We fired her up with another Abe-ism outta deep right field: “Is it possible for a cooooo person to cancel out a douchebag?” He was referring to Matthew McConaughey and Guy Fieri, respectively. For reasons unknown, Abe wasted a portion of his afternoon watching an old replay of Guy’s ButtHut on The Food Network. (Is that what’s it called, Abe?) Anyway, Matthew was pretending to help Guy make really awful food in a fake kitchen.

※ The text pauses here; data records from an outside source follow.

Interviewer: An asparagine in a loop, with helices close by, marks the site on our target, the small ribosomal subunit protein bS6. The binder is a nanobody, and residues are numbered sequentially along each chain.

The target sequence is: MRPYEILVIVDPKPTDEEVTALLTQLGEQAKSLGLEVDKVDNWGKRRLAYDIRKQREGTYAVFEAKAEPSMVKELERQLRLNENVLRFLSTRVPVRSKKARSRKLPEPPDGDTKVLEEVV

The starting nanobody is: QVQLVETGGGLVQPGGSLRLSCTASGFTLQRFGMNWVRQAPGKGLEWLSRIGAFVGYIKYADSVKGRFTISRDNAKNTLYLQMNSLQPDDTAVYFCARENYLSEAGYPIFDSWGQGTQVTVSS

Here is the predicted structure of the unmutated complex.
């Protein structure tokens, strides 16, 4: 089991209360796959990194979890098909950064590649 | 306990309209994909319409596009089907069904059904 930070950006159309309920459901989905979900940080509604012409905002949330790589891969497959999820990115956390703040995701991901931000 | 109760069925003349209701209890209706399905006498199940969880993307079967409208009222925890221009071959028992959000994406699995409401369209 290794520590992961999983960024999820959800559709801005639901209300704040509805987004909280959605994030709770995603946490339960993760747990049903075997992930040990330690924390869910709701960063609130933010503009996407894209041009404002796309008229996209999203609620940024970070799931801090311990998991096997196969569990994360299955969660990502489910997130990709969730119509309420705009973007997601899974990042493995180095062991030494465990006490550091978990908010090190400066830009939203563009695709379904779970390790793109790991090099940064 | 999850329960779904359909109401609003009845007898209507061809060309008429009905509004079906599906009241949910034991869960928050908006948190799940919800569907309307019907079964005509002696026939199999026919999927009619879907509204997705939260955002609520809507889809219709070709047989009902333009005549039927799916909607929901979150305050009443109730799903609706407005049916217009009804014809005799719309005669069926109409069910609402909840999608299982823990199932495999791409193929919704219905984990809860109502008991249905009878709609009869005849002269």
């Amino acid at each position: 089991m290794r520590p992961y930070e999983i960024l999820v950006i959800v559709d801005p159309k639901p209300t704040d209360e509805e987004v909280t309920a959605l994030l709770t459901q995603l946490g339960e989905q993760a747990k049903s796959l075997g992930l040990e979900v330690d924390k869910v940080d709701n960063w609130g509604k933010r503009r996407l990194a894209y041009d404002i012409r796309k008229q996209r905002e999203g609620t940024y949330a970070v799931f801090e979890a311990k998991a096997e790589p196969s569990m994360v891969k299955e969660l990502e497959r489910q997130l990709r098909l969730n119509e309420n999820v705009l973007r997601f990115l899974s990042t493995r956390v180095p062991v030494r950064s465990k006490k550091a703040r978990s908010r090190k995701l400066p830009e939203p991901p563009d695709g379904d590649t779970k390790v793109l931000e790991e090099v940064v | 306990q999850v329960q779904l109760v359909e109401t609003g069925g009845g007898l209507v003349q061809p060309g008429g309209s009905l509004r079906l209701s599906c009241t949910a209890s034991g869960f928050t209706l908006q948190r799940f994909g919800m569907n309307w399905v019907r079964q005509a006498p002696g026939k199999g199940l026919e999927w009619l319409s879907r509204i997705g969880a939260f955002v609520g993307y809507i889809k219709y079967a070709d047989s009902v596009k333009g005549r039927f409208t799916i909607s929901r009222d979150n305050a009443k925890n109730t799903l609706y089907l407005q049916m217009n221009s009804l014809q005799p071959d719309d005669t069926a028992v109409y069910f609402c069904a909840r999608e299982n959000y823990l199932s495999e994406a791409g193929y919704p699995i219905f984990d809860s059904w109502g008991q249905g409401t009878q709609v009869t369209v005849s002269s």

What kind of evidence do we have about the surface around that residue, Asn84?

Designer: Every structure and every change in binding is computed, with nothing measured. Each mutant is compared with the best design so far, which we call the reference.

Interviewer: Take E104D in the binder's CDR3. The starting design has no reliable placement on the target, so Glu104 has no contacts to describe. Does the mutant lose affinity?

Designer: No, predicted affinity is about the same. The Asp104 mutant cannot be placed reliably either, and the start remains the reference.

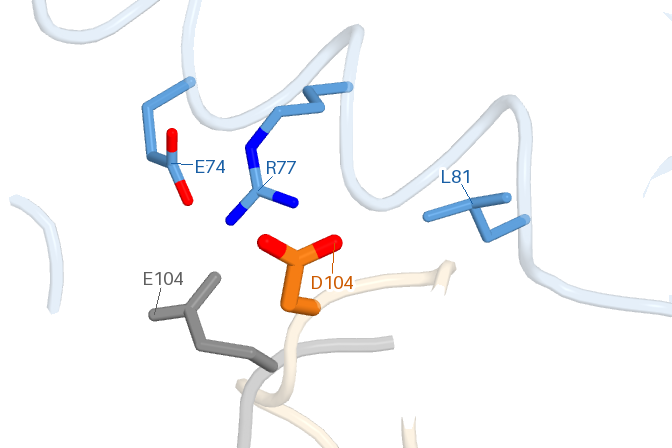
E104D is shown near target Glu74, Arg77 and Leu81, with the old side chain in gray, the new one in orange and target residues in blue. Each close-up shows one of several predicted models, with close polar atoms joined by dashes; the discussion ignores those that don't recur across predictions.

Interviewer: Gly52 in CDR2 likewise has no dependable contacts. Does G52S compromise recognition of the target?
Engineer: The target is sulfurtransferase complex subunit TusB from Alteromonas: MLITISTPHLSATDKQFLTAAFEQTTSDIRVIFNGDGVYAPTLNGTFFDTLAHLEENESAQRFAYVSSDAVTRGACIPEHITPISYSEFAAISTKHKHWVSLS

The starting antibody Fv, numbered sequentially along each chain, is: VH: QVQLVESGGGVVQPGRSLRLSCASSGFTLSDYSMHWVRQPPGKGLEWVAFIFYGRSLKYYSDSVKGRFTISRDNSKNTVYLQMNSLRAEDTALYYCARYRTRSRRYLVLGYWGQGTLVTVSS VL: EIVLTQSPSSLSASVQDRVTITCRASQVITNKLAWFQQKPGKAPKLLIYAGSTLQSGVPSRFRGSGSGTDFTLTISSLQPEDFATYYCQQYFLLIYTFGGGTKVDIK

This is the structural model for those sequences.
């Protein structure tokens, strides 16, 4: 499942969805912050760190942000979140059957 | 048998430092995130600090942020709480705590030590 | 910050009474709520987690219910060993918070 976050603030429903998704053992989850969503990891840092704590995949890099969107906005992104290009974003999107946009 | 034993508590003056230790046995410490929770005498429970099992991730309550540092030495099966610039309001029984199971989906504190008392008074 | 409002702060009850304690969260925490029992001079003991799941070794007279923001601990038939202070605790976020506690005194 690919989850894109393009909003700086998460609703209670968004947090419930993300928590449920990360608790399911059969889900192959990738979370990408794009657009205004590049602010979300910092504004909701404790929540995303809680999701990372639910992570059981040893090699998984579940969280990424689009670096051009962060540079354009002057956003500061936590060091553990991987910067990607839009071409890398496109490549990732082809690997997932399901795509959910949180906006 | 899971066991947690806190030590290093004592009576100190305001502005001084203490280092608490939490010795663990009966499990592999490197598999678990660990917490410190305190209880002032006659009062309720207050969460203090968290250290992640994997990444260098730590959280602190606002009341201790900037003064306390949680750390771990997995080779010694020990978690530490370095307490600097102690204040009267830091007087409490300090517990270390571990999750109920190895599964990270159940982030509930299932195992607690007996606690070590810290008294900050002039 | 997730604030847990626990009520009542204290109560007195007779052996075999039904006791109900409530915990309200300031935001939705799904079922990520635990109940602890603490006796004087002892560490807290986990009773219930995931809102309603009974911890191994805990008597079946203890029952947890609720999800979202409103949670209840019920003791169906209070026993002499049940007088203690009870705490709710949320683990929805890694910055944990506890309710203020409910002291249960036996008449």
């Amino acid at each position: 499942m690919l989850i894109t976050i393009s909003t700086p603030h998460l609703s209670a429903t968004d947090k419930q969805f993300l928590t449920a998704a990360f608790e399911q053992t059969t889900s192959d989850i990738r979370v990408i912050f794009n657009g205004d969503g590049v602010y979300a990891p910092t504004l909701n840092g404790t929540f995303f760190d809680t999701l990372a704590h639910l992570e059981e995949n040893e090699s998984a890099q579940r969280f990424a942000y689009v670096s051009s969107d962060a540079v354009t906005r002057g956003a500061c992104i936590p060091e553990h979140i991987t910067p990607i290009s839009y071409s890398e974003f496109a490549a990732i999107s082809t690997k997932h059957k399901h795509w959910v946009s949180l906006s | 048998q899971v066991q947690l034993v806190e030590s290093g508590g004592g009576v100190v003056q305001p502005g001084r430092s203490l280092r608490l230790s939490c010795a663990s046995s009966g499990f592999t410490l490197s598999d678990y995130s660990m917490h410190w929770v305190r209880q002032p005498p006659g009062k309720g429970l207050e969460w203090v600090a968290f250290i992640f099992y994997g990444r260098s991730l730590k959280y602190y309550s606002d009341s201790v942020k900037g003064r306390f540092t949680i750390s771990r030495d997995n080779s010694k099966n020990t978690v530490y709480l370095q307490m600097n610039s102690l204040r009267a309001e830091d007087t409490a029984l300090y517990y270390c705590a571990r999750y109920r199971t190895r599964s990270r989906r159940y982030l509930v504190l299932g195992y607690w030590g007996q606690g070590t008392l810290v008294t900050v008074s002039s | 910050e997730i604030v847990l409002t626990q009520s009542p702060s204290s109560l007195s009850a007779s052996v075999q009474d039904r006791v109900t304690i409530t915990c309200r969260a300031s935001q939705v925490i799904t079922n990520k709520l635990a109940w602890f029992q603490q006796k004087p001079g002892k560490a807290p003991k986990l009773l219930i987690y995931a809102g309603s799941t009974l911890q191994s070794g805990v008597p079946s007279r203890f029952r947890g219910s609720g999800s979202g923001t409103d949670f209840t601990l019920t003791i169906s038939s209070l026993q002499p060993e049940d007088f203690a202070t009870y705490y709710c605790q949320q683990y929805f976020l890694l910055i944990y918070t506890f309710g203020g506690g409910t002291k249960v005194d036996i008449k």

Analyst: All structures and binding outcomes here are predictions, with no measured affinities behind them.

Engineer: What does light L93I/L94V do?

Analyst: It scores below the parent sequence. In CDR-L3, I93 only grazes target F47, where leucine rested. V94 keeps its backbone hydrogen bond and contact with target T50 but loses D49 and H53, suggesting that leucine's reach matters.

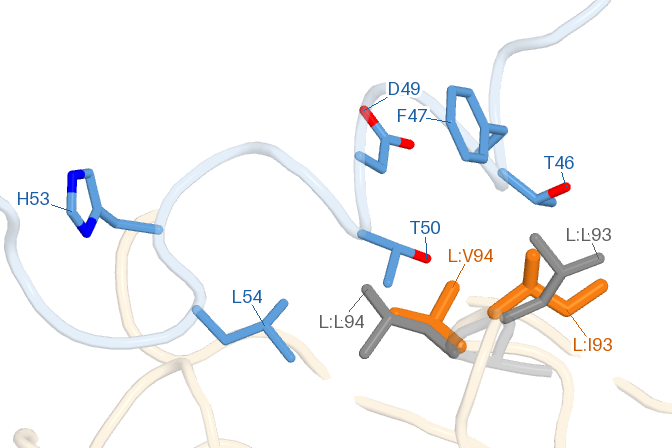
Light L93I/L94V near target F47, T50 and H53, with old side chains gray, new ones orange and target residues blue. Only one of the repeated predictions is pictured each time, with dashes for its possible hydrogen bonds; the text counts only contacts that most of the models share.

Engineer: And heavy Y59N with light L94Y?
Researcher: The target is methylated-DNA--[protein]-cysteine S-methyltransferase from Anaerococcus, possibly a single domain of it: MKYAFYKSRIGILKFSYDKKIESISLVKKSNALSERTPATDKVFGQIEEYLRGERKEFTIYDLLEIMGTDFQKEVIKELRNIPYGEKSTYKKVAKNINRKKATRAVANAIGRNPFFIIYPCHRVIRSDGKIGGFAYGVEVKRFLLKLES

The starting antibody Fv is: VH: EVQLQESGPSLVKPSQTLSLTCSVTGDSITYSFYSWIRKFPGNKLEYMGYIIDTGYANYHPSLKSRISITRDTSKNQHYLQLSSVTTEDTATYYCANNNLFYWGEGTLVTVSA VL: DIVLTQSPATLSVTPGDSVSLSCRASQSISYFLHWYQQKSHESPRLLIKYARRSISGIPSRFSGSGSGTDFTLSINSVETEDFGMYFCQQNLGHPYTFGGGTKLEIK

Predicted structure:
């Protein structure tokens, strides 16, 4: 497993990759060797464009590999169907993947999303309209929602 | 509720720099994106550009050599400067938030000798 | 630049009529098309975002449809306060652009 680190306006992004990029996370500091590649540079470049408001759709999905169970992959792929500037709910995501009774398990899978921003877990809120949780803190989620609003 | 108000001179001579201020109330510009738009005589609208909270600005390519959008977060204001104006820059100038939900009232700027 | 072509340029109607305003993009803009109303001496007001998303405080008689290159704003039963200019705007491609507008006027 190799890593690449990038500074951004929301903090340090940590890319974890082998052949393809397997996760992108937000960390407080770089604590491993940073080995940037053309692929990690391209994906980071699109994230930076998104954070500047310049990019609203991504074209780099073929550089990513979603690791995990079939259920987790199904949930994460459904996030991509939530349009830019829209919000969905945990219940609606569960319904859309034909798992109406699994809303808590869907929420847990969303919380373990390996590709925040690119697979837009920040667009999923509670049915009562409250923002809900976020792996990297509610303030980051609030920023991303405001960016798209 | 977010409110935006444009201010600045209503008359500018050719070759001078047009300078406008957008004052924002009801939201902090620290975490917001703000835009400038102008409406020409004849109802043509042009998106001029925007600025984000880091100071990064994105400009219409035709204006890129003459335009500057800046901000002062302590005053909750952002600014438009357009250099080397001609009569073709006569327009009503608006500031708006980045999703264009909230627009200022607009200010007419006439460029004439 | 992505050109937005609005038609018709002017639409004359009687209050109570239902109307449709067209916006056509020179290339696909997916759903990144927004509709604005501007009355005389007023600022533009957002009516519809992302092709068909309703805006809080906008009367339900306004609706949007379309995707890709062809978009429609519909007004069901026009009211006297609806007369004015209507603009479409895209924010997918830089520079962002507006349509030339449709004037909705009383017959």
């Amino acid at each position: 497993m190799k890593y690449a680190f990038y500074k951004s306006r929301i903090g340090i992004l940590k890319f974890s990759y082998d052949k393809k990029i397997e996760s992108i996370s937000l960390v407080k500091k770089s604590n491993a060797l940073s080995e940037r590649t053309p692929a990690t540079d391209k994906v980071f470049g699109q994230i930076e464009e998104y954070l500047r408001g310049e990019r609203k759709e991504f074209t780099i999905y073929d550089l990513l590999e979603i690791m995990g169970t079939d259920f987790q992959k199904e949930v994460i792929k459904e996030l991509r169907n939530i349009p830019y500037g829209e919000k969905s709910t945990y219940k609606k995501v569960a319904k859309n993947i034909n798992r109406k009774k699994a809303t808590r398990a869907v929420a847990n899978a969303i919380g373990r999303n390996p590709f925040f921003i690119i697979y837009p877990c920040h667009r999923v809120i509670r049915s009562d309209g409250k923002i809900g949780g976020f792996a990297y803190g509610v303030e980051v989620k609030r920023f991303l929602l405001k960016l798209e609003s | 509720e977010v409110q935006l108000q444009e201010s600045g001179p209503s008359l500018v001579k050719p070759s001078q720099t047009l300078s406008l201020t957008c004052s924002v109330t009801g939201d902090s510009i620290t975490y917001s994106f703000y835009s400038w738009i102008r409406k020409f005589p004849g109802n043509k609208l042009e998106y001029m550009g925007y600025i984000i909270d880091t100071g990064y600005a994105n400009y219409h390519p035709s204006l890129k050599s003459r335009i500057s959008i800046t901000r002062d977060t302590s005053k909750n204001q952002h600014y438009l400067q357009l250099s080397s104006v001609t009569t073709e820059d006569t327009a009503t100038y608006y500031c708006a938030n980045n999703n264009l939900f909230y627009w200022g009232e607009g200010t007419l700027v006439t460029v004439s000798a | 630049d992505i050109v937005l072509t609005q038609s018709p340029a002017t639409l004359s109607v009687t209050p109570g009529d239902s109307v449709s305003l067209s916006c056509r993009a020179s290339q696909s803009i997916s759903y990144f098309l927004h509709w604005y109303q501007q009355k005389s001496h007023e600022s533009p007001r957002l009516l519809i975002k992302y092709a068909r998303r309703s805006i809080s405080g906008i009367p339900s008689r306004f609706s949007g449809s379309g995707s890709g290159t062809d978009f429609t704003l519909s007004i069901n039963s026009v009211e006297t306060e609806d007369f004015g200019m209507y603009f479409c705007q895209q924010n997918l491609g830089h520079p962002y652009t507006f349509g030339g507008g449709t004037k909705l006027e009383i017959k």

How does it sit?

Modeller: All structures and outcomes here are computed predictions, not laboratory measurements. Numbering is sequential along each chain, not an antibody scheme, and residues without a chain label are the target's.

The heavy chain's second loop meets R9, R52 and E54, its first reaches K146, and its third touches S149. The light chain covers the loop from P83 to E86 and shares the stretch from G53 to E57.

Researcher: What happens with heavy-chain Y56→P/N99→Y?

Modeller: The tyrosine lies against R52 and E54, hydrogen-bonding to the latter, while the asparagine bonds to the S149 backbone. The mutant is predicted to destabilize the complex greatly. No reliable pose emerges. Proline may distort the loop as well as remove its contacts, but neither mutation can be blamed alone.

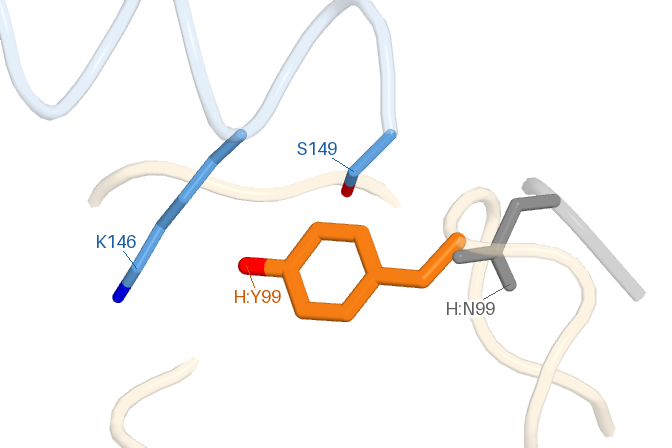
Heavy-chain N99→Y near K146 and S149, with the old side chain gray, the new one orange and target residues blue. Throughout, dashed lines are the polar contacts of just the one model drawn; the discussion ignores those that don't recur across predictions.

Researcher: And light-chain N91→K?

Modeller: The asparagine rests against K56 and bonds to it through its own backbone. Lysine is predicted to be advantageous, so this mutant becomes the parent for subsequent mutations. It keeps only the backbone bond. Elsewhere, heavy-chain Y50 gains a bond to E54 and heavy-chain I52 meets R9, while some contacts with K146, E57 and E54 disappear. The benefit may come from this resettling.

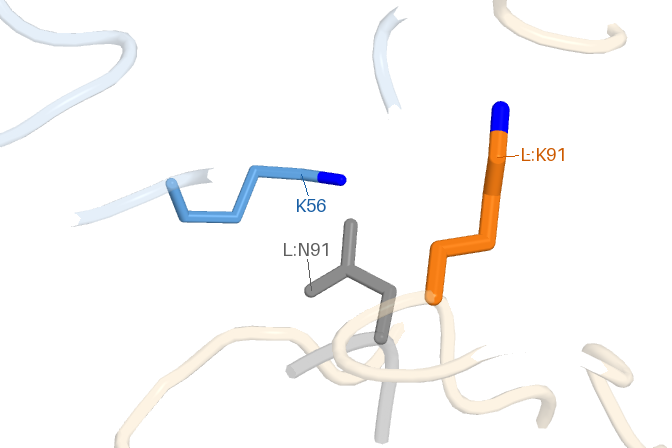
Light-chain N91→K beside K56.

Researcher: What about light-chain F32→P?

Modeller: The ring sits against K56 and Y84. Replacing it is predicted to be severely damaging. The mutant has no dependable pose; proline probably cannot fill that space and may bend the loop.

I’ll give you credit, Kanan – it’s a fair question. And after Abe talked it out for a few minutes, he arrived at the answer he sought, realizing that it was, indeed, the intake equivalent of staring at an unplugged TV for 60 minutes. So yes.. a coooo individual can negate the presence of a d-bag.
Perhaps an even more important revelation for longtime listeners of The Abe Kanan Show? Tonight, we finally learned why Abe is such a fangirl for Matt McConaughey! You may recall that stretch last year when Abe squealed any time someone mentioned Magic Mike. He’d crouch down behind the studio console and, like a kid playing hide & seek, a dribble of ‘excited pee’ would trickle out as he quoted the movie. It was weird. But we never did discover what, exactly, was behind all that intrigue. This evening, Abe told us — it’s because McConaughey says the word “yep” instead of saying that something is “good.” So say, for instance, Guy hands Matthew a skewer of Cheez Gutted Wolf Meat. Whereas most mortals would say, “Wow, Guy! That tastes incredible.” Captain Cool just says “yep.” And that, my friends, makes Abe swoon.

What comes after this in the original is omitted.